Revenues grew 6.9% year over year to $1,768 million, also exceeding the Zacks
Consensus Estimate of $1,749 million.
However, strong growth at MedSurg was partly masked by yet another
sluggish performance by the core Orthopedic division due to weak
spine and knees sales.
Stryker's domestic sales benefited in the quarter from higher
shipments of orthopedic implants and surgical equipment while
international revenue growth was muted on account of an unfavorable
foreign exchange translation effect.
Estimate Revisions Trend
Agreement
Earnings estimates for fourth-quarter 2010 have been static over
the past week with no movements in either direction. However, there
has been a clear upswing over the last 30 days, mostly attributable
to the strong preliminary sales and the company's upbeat
guidance.
Out of 27 analysts covering the stock, 11 have raised their
estimates over the past month with just 1 moving in the opposite
direction, manifesting a strong directional consensus. The analysts
are expecting Stryker to outperform based on the solid revenue
performance.
Similarly, for fiscal 2010, 13 out of 21 analysts have hiked
their forecasts over the last 30 days while 1 lowered his/her
estimate. There has been a solitary positive revision over the past
7 days with no reverse movements.
Magnitude
The magnitude of revisions for the forthcoming quarter and
fiscal year has been torpid over the last week. However, a plethora
of upward estimate revisions accompanied by a sheer directional
pressure have led to an increase in the estimates for the fourth
quarter and fiscal 2010 by 1 cent and
2 cents, respectively, over the past
30 days.
With respect to earnings surprises, Stryker has posted two
positive surprises in the preceding four quarters while it met the
Zacks Consensus Estimates on two other occasions. The company has
produced an average positive earnings surprise of 3.23% over the
last four quarters, implying that it has beat the Zacks Consensus
Estimate by that measure.
Neutral on Stryker
Stryker is one of the world's largest medical devices companies
with a well-diversified product portfolio. It continues to expand
its product range by acquiring complementary products/businesses.

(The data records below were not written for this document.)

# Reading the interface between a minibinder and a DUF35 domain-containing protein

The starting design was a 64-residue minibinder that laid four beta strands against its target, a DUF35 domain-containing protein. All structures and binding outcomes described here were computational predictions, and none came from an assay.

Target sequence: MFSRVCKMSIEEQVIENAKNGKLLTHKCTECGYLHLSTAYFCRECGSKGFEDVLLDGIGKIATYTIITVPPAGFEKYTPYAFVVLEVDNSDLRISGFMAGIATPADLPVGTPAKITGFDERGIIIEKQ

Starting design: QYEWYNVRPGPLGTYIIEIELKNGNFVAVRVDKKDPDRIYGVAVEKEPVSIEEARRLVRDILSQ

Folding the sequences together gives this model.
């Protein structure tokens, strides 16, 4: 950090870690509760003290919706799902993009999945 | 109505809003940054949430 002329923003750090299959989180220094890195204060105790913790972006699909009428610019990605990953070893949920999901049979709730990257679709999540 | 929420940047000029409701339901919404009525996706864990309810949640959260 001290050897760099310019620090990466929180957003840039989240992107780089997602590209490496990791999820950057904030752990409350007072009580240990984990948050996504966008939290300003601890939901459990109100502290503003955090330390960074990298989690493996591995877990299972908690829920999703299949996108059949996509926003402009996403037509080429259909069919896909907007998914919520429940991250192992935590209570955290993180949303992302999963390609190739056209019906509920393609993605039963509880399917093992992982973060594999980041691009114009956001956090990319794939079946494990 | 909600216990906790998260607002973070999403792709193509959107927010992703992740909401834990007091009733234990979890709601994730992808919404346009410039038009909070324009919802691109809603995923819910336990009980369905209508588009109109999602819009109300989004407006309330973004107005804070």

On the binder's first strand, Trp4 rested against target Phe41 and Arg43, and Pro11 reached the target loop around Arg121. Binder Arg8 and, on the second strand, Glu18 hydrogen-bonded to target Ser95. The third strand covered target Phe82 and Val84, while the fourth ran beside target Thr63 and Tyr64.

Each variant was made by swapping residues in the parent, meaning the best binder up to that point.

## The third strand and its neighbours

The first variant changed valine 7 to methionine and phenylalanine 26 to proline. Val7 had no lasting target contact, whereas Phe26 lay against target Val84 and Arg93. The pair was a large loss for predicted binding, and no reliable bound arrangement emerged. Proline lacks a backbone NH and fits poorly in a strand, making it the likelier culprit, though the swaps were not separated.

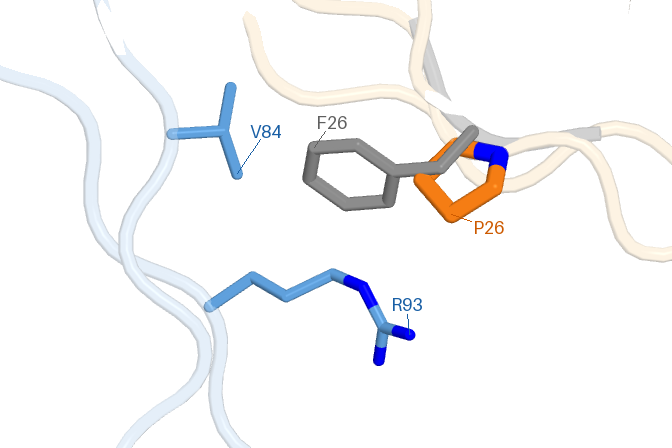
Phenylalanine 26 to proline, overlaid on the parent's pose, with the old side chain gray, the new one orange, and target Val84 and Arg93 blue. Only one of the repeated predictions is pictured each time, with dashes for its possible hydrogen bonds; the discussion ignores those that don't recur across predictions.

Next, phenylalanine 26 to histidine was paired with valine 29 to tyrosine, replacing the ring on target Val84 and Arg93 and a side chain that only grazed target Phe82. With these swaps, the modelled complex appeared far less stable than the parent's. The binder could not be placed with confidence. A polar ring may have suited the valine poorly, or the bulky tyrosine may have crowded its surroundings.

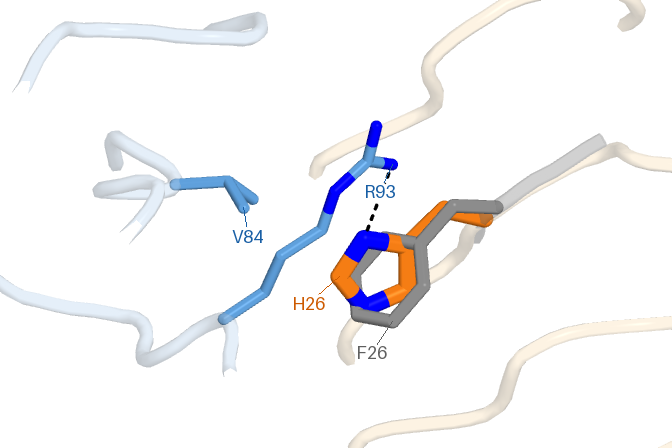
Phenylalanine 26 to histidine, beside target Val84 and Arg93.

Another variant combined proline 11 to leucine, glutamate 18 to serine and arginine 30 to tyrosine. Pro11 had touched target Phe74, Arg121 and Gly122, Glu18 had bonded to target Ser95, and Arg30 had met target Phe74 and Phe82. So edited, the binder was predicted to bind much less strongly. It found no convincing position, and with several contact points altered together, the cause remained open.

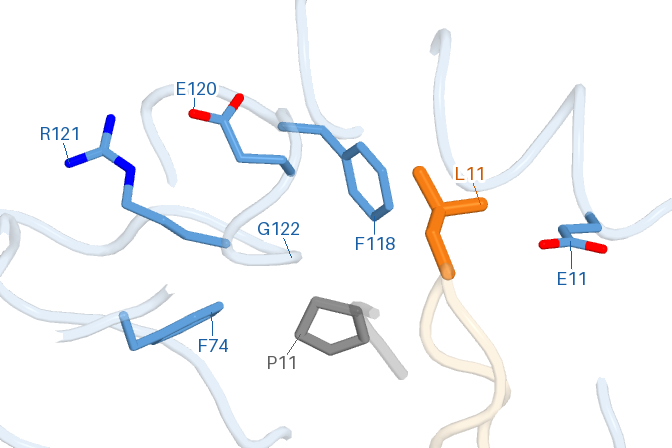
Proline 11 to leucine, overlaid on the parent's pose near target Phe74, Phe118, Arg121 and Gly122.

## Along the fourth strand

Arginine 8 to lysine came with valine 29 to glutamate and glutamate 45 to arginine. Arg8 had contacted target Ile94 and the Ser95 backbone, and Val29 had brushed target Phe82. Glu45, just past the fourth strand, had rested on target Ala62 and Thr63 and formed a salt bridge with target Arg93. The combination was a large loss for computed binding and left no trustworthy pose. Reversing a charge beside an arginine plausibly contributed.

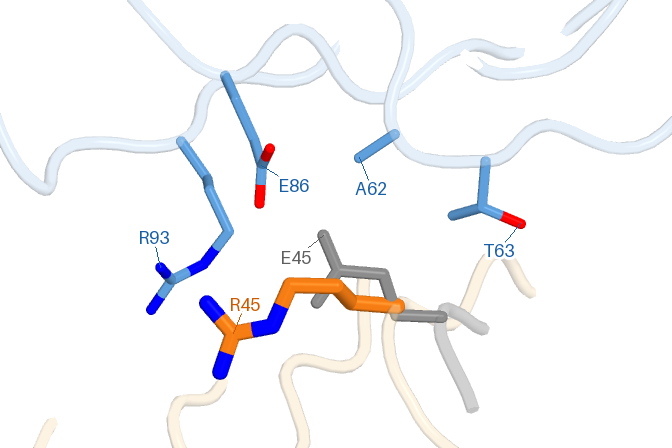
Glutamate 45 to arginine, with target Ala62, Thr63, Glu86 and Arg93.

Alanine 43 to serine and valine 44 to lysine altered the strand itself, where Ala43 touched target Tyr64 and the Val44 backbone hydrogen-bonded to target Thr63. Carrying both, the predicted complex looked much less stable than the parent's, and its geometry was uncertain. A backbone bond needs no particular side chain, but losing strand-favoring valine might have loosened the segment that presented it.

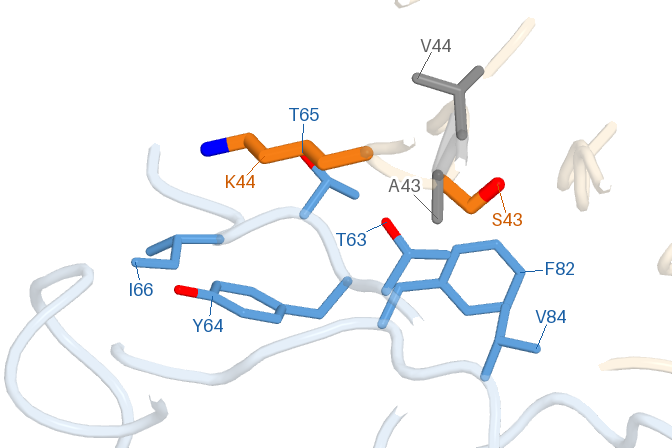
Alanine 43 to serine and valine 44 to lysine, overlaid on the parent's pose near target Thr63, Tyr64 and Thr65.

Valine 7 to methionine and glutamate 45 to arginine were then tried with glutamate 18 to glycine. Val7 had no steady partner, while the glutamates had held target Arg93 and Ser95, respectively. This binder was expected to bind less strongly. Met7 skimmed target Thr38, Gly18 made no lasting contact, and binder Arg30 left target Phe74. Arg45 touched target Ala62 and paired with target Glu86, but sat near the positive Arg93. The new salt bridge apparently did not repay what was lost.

Stryker remains well positioned for growth across its Orthopedic
and MedSurg units driven by new product launches, acquisitions and
an improving hospital capital spending backdrop.
The company's MedSurg division continues to grow at a healthy
double-digit rate, benefiting from the synergies of the acquisition
of Ascent Healthcare. The MedSurg business continues to show
resilience in a still challenging macroeconomic backdrop.

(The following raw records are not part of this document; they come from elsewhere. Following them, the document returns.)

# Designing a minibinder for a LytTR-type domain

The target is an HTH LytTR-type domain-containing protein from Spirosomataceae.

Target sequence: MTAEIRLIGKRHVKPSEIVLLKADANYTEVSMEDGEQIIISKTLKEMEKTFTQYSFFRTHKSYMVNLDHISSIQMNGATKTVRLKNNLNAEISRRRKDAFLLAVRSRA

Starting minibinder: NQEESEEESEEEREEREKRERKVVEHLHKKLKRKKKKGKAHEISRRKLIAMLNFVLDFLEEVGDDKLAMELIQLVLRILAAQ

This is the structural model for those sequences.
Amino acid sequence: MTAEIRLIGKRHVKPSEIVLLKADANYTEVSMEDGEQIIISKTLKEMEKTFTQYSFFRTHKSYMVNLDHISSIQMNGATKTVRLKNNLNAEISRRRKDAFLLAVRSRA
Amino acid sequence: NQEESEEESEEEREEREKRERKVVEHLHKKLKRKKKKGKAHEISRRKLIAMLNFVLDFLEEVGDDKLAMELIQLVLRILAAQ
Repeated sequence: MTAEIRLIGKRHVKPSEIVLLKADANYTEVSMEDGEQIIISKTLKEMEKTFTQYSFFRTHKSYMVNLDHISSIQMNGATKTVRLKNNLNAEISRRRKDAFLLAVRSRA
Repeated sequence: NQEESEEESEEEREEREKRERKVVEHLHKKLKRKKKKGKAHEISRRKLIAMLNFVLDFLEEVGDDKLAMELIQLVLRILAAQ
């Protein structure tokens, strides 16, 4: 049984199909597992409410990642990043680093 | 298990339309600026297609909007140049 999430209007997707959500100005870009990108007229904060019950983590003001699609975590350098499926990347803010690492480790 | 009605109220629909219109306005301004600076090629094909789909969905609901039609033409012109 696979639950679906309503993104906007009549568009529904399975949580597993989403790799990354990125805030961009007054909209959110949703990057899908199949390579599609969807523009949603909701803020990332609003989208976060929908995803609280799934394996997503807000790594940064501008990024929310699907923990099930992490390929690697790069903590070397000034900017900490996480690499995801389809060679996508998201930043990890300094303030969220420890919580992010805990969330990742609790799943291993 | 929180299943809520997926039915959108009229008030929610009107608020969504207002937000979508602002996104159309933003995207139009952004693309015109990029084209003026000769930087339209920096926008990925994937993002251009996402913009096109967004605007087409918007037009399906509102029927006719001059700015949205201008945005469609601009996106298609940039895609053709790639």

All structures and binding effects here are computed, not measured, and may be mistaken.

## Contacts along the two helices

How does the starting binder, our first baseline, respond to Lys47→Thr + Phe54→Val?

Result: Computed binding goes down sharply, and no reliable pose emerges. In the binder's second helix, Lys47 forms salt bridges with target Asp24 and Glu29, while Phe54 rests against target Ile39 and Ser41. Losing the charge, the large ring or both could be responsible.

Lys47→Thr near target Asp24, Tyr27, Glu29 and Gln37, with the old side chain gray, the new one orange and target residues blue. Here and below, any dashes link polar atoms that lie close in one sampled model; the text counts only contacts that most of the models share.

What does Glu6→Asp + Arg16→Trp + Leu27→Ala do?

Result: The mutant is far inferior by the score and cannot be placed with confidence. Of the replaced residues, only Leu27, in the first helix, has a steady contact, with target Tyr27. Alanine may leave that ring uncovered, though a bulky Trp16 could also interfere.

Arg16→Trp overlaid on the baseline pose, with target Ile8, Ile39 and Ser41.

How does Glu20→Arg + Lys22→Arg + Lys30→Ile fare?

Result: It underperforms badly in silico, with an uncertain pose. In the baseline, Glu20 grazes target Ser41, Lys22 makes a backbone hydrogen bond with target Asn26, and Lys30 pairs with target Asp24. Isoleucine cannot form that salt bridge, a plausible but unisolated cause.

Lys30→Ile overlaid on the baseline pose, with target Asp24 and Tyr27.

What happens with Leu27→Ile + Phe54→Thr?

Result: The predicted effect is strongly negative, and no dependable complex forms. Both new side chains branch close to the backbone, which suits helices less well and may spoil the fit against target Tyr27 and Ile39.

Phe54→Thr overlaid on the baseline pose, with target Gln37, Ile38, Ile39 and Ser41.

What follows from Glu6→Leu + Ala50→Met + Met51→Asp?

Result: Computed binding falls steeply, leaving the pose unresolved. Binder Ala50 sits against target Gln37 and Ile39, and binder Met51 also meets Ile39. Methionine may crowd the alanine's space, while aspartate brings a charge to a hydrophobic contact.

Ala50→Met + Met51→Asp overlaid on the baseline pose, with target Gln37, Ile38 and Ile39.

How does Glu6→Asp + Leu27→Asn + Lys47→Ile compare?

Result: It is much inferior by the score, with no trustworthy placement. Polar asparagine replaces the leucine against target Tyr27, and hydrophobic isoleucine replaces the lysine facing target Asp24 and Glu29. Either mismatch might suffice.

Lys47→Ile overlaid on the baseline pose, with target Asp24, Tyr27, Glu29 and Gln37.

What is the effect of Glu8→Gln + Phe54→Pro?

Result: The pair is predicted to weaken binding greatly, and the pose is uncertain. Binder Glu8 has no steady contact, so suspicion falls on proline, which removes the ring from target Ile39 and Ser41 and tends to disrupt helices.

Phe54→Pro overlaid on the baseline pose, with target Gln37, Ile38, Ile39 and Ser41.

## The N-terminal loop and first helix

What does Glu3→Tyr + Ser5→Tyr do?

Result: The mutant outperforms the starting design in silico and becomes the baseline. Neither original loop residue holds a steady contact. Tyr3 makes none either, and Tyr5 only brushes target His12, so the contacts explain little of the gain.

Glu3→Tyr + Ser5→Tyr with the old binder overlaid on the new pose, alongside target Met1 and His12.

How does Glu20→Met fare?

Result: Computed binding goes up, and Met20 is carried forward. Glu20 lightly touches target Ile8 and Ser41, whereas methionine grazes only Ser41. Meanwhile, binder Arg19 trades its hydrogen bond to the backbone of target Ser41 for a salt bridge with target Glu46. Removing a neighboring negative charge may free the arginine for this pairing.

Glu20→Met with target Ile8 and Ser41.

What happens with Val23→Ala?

With the sale of its bone growth product franchise ("OP-1"
product line) to Tokyo-based
equipment manufacturer Olympus Corporation, Stryker plans to
redirect a part of the related R&D spending to other internal
projects, which it believes has the potential to deliver better
returns.
Moreover, Stryker remains committed to delivering incremental
returns to investors leveraging its solid balance sheet, healthy
free cash flow and earnings power. The company, in December 2010, raised its quarterly dividend by
20% and announced an additional $500
million share repurchase program.
Stryker recently unfolded an optimistic outlook for fiscal 2011
with revenues expected to grow 11-13% in constant currency on the
back of higher shipments of Orthopedic Implants and MedSurg
Equipment coupled with the contribution from its recently acquired
neurovascular business of Boston Scientific (NYSE: BSX).